# [Data records]
****************************************

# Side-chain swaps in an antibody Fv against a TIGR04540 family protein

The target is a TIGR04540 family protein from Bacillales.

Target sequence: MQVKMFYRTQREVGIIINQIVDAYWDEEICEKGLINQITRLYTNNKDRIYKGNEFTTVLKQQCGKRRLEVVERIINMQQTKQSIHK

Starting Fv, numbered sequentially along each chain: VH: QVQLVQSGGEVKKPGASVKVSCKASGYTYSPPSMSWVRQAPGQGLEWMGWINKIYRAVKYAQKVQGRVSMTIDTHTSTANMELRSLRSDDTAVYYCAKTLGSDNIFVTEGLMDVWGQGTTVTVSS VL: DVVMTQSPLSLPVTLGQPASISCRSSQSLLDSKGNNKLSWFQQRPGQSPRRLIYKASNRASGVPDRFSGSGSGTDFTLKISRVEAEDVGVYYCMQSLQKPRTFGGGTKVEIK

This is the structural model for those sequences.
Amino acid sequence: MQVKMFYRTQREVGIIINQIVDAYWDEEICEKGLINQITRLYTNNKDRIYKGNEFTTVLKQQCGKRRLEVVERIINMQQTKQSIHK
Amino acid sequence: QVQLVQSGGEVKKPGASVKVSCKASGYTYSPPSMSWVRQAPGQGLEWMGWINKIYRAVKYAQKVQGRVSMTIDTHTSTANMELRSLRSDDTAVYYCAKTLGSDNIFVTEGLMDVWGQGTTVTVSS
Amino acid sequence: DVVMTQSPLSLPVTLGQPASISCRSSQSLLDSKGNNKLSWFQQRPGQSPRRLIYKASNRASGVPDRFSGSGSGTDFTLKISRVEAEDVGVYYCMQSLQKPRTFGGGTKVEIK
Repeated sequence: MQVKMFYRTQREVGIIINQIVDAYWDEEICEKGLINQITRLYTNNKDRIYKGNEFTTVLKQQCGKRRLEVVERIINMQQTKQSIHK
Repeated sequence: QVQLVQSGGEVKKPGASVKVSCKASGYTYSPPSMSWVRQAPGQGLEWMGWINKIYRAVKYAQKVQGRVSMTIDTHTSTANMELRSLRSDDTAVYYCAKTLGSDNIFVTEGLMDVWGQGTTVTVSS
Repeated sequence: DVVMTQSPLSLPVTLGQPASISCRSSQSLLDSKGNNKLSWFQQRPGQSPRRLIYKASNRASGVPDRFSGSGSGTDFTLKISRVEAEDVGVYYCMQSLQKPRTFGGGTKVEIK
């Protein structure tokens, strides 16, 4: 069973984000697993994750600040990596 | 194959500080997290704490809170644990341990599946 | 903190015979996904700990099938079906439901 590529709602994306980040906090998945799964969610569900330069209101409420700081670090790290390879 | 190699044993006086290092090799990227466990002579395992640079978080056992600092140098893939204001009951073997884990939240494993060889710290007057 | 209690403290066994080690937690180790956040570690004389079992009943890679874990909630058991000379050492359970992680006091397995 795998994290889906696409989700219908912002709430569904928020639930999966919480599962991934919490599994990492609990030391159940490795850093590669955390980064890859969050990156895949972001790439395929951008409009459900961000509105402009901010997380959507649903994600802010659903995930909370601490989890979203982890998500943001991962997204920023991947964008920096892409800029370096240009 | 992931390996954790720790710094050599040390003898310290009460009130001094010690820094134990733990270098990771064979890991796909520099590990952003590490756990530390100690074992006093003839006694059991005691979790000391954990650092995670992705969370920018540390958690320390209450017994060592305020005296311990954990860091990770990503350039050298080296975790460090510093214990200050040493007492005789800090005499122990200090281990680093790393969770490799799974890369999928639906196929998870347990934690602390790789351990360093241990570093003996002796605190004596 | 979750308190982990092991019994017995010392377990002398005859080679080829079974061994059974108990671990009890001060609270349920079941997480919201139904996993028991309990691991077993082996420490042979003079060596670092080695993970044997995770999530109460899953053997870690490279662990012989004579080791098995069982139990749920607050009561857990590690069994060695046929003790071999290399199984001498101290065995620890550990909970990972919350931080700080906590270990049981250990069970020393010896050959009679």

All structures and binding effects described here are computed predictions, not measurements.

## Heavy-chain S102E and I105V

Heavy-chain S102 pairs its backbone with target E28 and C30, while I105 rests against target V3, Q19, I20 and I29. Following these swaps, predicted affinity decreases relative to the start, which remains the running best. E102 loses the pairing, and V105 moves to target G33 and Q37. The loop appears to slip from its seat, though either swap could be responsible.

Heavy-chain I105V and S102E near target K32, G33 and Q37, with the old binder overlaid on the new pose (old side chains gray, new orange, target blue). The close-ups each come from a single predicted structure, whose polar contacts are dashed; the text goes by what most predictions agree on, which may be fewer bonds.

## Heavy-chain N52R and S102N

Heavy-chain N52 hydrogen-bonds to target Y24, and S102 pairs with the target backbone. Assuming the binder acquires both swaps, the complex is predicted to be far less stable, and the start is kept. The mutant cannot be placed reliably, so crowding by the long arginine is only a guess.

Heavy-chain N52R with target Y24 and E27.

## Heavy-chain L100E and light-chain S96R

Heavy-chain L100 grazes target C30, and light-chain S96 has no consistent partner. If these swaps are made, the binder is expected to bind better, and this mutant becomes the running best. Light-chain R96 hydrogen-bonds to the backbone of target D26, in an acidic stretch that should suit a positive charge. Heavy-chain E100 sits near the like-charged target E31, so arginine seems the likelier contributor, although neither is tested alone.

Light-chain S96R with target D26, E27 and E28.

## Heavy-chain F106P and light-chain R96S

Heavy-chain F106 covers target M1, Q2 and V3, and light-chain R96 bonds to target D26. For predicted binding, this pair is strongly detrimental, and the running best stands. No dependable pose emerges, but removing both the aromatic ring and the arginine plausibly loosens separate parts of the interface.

****************************************

# [What you should do]
No line before the one with "## Heavy-chain N52R and S102N" belongs in the answer; copy that line and the rest of the records exactly.

# [Output]
## Heavy-chain N52R and S102N

Heavy-chain N52 hydrogen-bonds to target Y24, and S102 pairs with the target backbone. Assuming the binder acquires both swaps, the complex is predicted to be far less stable, and the start is kept. The mutant cannot be placed reliably, so crowding by the long arginine is only a guess.

Heavy-chain N52R with target Y24 and E27.

## Heavy-chain L100E and light-chain S96R

Heavy-chain L100 grazes target C30, and light-chain S96 has no consistent partner. If these swaps are made, the binder is expected to bind better, and this mutant becomes the running best. Light-chain R96 hydrogen-bonds to the backbone of target D26, in an acidic stretch that should suit a positive charge. Heavy-chain E100 sits near the like-charged target E31, so arginine seems the likelier contributor, although neither is tested alone.

Light-chain S96R with target D26, E27 and E28.

## Heavy-chain F106P and light-chain R96S

Heavy-chain F106 covers target M1, Q2 and V3, and light-chain R96 bonds to target D26. For predicted binding, this pair is strongly detrimental, and the running best stands. No dependable pose emerges, but removing both the aromatic ring and the arginine plausibly loosens separate parts of the interface.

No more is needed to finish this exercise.